La última de Microsoft le está empezando a costar cara a la gente. Lo malo que tiene ser la plataforma mayoritaria en uso es que si eres el proveedor mayoritario de soluciones ofimáticas, los posibles ataques que se puedan orientar van a ir directamente a tus clientes, aprovechando tus vulnerabilidades, y aprovechando la estadística: si eres el fabricante con la mayor proporción de usuarios, eres el que mejores probabilidades de éxito proporciona a los ataques.

Cuando hablamos de algo tan popularizado como la ofimática, entre tus usuarios siempre hay perfiles de toda índole: no sólo domésticos, sino también corporativos, grandes compañías con muchas versiones y licencias de tus productos.

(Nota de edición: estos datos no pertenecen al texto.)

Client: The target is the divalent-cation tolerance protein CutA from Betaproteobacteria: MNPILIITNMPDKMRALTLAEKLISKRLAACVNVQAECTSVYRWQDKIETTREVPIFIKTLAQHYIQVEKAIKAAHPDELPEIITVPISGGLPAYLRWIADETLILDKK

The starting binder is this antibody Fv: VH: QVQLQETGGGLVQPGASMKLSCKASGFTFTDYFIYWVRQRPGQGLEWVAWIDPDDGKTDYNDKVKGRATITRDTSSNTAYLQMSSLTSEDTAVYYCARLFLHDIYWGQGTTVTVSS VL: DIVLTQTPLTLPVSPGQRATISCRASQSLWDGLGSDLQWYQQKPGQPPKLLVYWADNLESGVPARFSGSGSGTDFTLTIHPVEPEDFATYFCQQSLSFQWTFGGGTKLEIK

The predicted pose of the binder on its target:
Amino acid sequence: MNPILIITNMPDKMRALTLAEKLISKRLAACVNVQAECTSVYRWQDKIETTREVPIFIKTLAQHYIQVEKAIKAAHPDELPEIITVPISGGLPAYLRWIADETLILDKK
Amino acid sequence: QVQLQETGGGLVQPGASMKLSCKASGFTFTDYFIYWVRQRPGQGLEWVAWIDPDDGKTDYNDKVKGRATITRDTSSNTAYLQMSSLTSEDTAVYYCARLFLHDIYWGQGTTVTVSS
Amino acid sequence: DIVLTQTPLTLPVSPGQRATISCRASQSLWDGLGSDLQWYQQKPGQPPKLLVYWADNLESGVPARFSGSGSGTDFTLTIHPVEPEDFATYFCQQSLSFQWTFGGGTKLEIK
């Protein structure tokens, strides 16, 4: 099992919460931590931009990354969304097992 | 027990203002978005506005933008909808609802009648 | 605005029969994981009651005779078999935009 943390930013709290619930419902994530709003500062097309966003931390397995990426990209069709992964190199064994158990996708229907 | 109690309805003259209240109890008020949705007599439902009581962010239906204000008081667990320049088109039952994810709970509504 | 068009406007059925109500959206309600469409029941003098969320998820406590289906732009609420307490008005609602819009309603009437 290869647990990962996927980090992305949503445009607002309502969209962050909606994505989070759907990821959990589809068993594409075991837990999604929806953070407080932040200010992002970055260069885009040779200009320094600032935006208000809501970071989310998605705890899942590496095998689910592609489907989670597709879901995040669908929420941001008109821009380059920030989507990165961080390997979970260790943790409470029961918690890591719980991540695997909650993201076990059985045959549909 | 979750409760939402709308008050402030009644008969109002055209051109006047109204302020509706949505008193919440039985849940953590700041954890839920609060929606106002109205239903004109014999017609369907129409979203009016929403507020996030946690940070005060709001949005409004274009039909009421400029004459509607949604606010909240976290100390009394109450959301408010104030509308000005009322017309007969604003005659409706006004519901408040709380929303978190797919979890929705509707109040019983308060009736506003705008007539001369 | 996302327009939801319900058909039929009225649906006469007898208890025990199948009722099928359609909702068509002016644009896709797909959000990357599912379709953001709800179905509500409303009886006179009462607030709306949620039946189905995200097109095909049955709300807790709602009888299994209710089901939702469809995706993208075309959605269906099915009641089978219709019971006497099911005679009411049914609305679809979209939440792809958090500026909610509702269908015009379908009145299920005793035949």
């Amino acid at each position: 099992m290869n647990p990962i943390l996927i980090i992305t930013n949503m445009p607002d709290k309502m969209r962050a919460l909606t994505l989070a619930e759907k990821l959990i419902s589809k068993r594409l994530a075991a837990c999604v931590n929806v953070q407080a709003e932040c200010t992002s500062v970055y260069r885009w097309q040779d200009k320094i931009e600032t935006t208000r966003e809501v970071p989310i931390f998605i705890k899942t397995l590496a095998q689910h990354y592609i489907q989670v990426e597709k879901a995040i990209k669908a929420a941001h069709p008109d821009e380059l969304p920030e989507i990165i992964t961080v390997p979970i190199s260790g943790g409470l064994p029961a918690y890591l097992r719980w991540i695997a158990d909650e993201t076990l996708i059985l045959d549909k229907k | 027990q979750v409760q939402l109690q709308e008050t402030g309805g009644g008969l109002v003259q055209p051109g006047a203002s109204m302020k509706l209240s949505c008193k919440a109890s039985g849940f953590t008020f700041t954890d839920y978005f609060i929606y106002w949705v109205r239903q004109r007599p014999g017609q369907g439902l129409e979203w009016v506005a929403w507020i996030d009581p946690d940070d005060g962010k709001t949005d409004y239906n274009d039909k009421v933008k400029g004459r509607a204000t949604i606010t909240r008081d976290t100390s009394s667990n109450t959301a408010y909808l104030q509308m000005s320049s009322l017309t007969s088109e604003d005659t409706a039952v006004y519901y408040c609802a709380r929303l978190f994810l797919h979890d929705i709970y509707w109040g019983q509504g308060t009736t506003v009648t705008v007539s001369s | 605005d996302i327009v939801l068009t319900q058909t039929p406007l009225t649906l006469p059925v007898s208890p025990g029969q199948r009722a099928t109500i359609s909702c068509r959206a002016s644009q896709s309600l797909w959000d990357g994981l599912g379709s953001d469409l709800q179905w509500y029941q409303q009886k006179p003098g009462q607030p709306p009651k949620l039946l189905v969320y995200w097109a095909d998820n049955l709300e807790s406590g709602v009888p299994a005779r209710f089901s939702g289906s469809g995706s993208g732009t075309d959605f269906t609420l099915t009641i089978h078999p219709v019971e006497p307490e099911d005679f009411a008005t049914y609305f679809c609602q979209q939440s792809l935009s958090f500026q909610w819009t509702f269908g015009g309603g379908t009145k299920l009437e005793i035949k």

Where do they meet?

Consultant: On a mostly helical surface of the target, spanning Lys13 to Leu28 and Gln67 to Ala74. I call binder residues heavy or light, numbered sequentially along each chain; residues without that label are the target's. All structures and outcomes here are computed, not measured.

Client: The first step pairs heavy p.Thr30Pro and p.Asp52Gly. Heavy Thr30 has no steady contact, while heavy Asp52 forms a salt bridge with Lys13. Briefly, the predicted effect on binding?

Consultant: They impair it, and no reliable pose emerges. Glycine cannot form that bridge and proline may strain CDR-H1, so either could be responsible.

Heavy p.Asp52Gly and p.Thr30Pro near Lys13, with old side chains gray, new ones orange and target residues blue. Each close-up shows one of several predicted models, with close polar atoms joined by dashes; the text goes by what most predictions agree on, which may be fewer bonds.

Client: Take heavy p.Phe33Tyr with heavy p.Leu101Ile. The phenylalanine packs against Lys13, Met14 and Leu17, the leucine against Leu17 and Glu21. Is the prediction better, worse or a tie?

Si las empresas reciben ataques, mal asunto, porque siempre hay perfiles con poca formación en seguridad que son los que hacen el primer agujero en el casco. Luego, por una cuestión de inercia, la brecha se va abriendo sola. Si estas empresas reciben además ataques segmentados, específicamente diseñados para ellas, el panorama es mucho peor.

Esta casuística es la que narran los handlers del ISC en Targeted attack: experience from the trenches. La peligrosa combinación de un ataque del tipo 0day, con la falla total de las medidas de detección y la ausencia total de medidas de parcheo oficiales. Todo ello aderezado con una alta segmentación, ya que en este caso, el correo originante es una pieza de correo preparada para aparentar ser valija interna de la organización, en cuanto a contenidos y aspecto.

El resultado: casi un 100% de infecciones. Si tus medidas antivirus no detectan nada, y encima el correo tiene para tí una apariencia familiar, tiendes a abrirlo. Y se armó el Belén. La organización ha preferido mantenerse en el anonimato, pero uno de sus responsables le ha contado la película a la gente de SANS. Lo que este responsable narra es lo que seguramente ahora estén viviendo muchas más empresas y usuarios, así que sirva de ejemplo.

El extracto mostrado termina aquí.